» EXCERPTED DATA
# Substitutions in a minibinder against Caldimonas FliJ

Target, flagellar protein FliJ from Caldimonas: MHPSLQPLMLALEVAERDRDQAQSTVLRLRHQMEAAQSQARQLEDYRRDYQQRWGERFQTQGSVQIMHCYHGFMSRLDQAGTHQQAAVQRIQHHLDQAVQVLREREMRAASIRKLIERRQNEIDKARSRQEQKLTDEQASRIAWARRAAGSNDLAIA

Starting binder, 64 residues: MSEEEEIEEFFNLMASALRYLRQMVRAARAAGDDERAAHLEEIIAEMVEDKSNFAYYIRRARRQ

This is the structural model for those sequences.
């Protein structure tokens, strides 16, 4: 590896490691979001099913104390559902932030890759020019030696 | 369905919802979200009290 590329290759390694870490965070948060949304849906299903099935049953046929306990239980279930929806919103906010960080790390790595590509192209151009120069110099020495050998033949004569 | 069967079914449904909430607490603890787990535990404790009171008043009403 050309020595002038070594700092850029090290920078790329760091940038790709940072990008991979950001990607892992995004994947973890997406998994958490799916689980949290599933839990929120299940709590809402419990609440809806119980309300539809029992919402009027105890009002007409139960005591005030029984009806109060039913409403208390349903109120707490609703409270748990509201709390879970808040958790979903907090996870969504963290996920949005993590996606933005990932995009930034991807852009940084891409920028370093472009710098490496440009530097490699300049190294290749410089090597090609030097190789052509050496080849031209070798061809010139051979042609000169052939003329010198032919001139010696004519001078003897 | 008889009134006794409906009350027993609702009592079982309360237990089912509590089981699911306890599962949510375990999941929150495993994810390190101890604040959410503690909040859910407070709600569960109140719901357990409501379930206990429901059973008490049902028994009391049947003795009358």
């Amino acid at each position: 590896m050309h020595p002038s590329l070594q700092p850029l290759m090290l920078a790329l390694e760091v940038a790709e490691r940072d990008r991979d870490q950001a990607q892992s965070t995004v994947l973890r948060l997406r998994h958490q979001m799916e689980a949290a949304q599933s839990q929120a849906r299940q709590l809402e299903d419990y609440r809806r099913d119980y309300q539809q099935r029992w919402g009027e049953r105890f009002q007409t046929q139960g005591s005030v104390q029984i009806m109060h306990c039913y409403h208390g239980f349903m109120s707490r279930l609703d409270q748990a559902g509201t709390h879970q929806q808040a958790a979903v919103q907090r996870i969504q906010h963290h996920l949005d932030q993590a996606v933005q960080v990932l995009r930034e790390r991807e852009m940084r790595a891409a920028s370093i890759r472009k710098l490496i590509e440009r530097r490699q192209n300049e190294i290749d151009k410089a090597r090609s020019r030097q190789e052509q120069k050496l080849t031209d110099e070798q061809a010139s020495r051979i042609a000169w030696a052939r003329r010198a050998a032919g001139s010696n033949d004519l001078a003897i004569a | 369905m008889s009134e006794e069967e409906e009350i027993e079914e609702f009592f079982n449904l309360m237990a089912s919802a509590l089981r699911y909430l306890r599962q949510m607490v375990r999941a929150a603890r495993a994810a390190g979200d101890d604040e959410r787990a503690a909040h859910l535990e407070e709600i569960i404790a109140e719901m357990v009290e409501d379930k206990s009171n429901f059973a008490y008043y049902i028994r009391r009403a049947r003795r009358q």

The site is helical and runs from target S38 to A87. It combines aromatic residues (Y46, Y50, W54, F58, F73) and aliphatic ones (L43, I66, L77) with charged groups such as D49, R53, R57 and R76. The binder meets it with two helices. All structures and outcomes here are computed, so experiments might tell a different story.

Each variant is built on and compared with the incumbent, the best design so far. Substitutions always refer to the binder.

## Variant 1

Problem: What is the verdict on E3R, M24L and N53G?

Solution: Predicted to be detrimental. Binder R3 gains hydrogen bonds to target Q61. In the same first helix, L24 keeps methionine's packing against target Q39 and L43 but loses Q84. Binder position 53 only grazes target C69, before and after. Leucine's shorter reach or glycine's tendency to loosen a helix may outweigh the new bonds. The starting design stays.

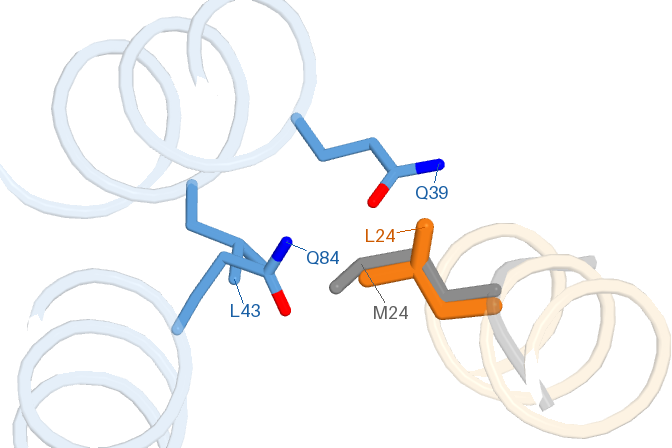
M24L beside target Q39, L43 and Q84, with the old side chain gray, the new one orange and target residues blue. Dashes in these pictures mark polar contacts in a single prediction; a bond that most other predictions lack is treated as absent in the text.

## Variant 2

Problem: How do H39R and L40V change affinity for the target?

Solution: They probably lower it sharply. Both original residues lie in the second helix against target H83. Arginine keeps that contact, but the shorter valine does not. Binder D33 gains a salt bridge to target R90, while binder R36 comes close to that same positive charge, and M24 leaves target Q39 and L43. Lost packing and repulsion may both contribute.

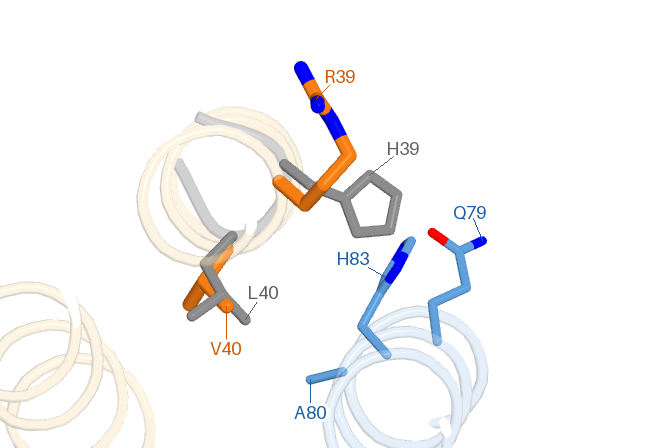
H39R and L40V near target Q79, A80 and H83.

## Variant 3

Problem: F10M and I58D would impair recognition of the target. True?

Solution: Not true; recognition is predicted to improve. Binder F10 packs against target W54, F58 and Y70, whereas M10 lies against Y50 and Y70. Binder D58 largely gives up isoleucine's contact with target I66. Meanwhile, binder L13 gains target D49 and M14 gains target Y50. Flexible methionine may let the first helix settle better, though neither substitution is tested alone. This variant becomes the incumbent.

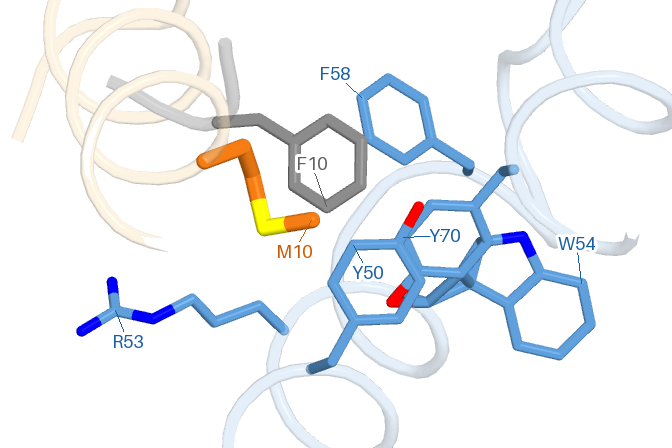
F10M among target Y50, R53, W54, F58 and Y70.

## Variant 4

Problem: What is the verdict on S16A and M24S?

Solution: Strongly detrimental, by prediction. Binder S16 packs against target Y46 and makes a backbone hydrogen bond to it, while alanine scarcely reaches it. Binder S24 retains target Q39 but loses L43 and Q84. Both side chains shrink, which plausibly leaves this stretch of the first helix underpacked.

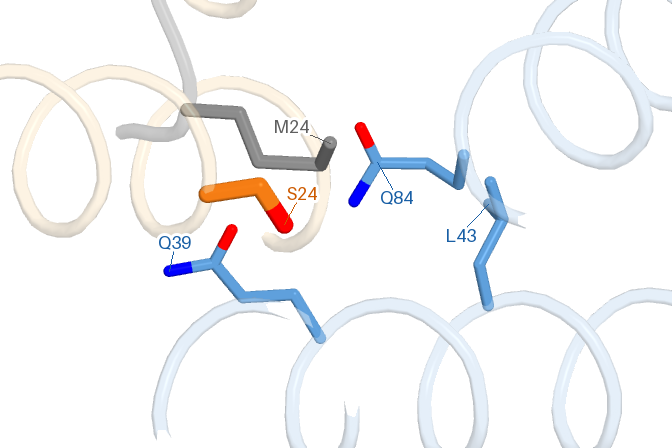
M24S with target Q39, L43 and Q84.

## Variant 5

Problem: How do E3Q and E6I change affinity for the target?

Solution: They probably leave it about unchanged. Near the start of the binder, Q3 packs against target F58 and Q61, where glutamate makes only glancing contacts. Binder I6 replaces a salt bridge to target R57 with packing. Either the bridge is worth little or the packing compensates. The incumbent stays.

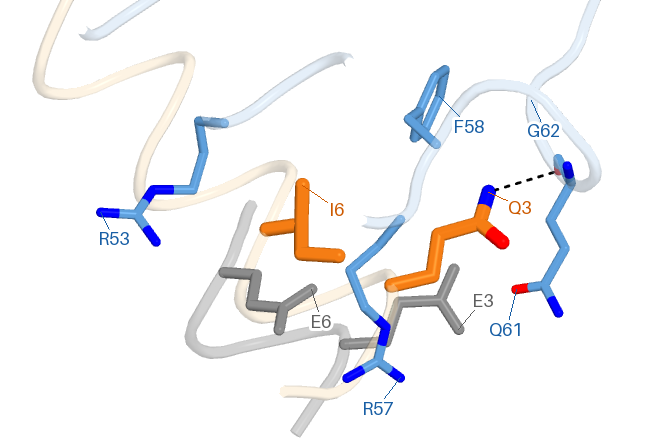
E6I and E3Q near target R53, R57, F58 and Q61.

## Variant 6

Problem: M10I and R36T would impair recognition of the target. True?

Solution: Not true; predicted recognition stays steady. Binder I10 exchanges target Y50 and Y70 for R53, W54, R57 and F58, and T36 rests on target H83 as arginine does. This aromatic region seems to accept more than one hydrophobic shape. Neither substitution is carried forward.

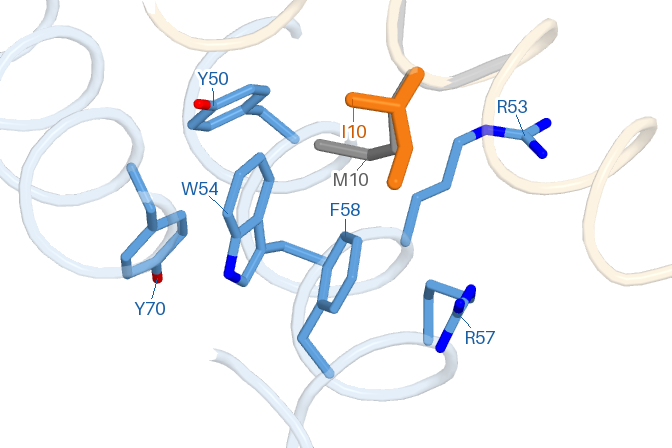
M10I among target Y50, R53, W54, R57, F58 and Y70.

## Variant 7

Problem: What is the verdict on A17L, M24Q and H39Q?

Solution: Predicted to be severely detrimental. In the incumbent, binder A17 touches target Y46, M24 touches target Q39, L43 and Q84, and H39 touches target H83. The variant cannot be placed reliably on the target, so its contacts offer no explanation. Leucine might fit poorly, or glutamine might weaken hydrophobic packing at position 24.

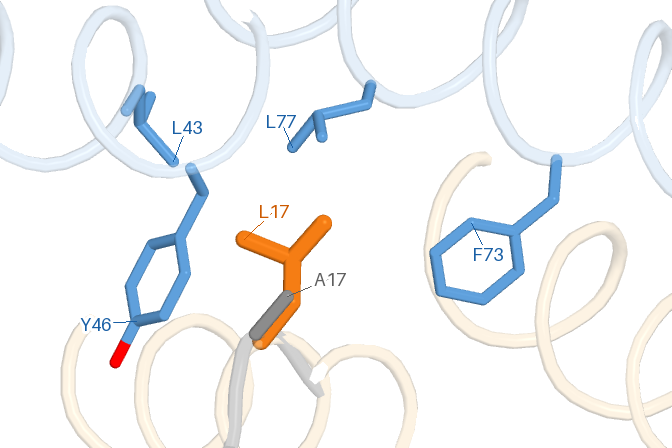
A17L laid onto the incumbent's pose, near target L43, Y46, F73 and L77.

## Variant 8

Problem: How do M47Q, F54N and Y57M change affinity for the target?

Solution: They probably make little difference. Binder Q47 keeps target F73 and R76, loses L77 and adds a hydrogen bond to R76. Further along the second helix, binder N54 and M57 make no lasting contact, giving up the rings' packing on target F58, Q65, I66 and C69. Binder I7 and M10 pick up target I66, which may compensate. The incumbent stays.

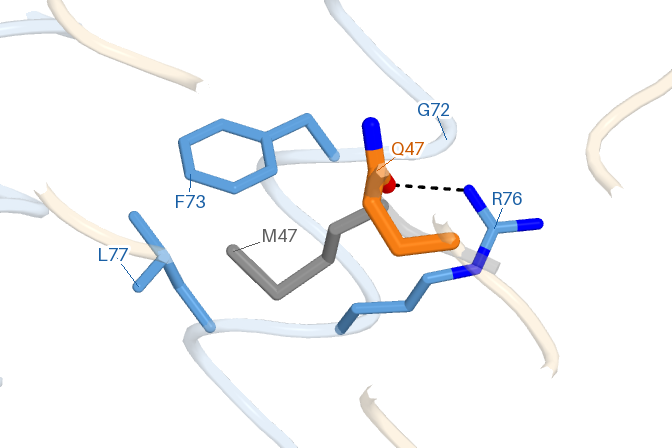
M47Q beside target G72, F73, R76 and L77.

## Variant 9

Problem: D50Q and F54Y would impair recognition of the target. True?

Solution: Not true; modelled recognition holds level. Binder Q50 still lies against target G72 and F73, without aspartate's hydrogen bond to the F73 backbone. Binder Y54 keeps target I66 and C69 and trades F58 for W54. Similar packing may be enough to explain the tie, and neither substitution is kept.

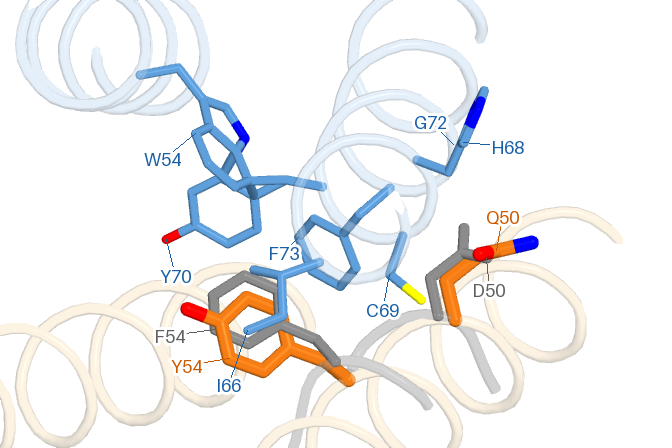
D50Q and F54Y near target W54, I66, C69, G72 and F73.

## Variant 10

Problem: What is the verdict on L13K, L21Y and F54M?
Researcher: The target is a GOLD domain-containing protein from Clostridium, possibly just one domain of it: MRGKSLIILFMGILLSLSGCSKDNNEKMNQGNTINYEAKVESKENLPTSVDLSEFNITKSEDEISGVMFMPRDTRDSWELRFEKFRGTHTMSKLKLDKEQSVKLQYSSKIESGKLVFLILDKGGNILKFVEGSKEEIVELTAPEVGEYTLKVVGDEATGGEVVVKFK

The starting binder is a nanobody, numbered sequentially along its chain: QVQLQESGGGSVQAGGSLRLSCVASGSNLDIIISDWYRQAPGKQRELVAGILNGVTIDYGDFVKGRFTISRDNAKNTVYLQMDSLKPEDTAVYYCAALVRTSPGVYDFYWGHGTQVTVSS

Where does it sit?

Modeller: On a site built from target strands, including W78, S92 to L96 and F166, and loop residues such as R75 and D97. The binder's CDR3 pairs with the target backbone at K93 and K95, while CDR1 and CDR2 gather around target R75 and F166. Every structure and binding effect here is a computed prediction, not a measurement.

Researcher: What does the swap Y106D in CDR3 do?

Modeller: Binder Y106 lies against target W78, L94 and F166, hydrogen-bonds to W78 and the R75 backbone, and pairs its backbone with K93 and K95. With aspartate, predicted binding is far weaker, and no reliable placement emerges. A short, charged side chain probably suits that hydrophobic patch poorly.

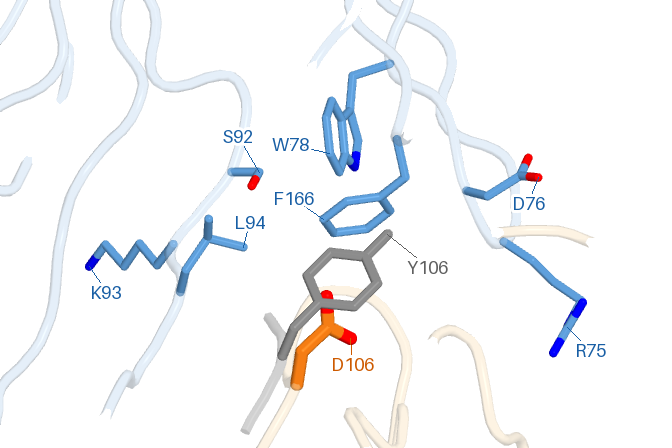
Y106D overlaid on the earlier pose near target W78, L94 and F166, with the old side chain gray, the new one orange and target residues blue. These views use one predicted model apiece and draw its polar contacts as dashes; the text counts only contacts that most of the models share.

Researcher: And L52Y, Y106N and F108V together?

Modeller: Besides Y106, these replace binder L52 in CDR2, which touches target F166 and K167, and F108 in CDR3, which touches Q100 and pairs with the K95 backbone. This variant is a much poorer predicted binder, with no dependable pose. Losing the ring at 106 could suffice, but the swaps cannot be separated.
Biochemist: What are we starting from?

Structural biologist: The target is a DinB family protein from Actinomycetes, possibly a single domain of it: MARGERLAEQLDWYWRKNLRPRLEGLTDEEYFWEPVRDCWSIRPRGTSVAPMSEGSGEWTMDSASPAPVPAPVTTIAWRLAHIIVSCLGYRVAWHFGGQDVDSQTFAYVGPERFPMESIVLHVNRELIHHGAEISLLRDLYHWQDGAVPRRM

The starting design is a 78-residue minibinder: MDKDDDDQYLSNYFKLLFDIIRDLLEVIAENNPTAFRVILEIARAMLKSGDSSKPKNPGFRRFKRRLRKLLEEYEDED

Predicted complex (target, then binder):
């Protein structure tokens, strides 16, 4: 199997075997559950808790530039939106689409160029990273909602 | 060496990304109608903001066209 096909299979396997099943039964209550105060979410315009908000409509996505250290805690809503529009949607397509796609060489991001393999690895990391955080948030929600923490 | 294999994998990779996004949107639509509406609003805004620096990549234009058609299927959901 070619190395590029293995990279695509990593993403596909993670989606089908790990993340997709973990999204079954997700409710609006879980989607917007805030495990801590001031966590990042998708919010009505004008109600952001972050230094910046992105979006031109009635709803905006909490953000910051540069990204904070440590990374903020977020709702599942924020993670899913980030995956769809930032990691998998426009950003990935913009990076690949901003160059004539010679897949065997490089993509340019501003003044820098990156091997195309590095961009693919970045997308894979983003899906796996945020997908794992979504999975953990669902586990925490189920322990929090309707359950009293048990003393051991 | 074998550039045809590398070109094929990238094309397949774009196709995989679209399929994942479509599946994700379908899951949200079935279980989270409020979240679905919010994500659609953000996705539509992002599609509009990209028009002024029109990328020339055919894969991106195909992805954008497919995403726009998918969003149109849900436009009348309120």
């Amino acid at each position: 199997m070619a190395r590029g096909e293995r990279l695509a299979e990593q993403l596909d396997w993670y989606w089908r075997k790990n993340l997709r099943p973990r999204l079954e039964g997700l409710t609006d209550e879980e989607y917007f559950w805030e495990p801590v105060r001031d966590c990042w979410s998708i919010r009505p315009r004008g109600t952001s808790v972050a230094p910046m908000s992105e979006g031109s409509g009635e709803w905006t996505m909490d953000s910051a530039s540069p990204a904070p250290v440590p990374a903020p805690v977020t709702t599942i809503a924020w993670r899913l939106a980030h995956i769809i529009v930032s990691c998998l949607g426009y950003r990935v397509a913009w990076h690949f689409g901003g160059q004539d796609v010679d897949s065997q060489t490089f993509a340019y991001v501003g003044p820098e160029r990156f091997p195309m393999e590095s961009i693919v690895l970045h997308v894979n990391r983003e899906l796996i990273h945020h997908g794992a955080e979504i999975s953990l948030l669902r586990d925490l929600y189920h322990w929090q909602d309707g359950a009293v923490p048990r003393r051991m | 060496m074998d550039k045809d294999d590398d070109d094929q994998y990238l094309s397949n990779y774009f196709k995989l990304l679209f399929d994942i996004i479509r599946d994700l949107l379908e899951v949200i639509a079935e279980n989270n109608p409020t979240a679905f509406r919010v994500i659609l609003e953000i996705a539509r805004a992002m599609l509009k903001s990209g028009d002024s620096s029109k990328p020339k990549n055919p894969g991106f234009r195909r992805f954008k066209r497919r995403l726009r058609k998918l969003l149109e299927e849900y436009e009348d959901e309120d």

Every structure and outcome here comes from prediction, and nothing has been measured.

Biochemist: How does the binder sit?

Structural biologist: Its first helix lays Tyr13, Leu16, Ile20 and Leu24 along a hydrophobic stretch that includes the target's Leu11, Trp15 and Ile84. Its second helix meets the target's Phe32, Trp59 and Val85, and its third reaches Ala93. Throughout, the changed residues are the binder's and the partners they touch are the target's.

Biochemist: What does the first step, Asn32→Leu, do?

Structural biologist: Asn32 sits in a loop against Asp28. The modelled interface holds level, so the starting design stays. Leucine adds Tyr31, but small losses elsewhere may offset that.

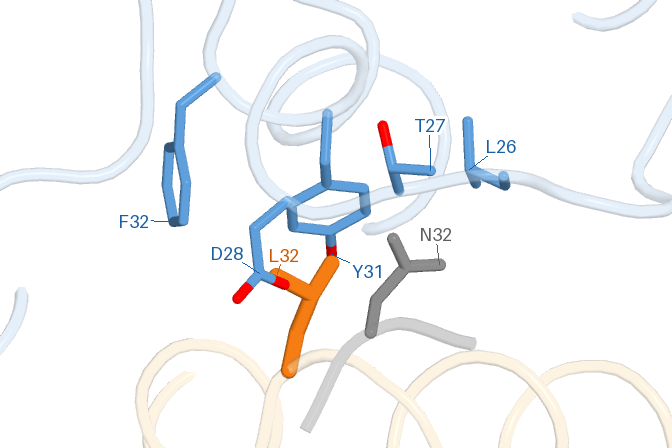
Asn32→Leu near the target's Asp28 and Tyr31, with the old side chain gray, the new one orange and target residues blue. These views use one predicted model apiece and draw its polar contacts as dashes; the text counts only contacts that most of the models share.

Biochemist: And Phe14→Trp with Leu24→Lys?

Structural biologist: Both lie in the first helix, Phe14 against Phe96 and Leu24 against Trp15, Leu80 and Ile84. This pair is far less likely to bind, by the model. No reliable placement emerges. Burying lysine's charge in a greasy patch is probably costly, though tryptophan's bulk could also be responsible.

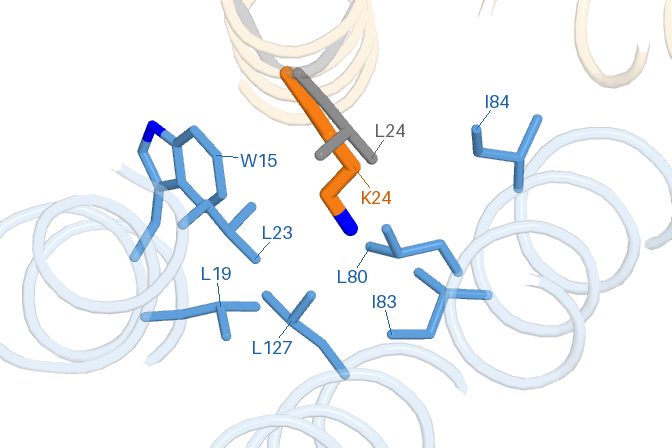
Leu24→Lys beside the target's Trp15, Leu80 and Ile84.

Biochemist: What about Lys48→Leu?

» ASSIGNMENT
Write out every line of the preceding listing that contains "affinity".

» OUTPUT OF THE TASK
Problem: How do H39R and L40V change affinity for the target?
Problem: How do E3Q and E6I change affinity for the target?
Problem: How do M47Q, F54N and Y57M change affinity for the target?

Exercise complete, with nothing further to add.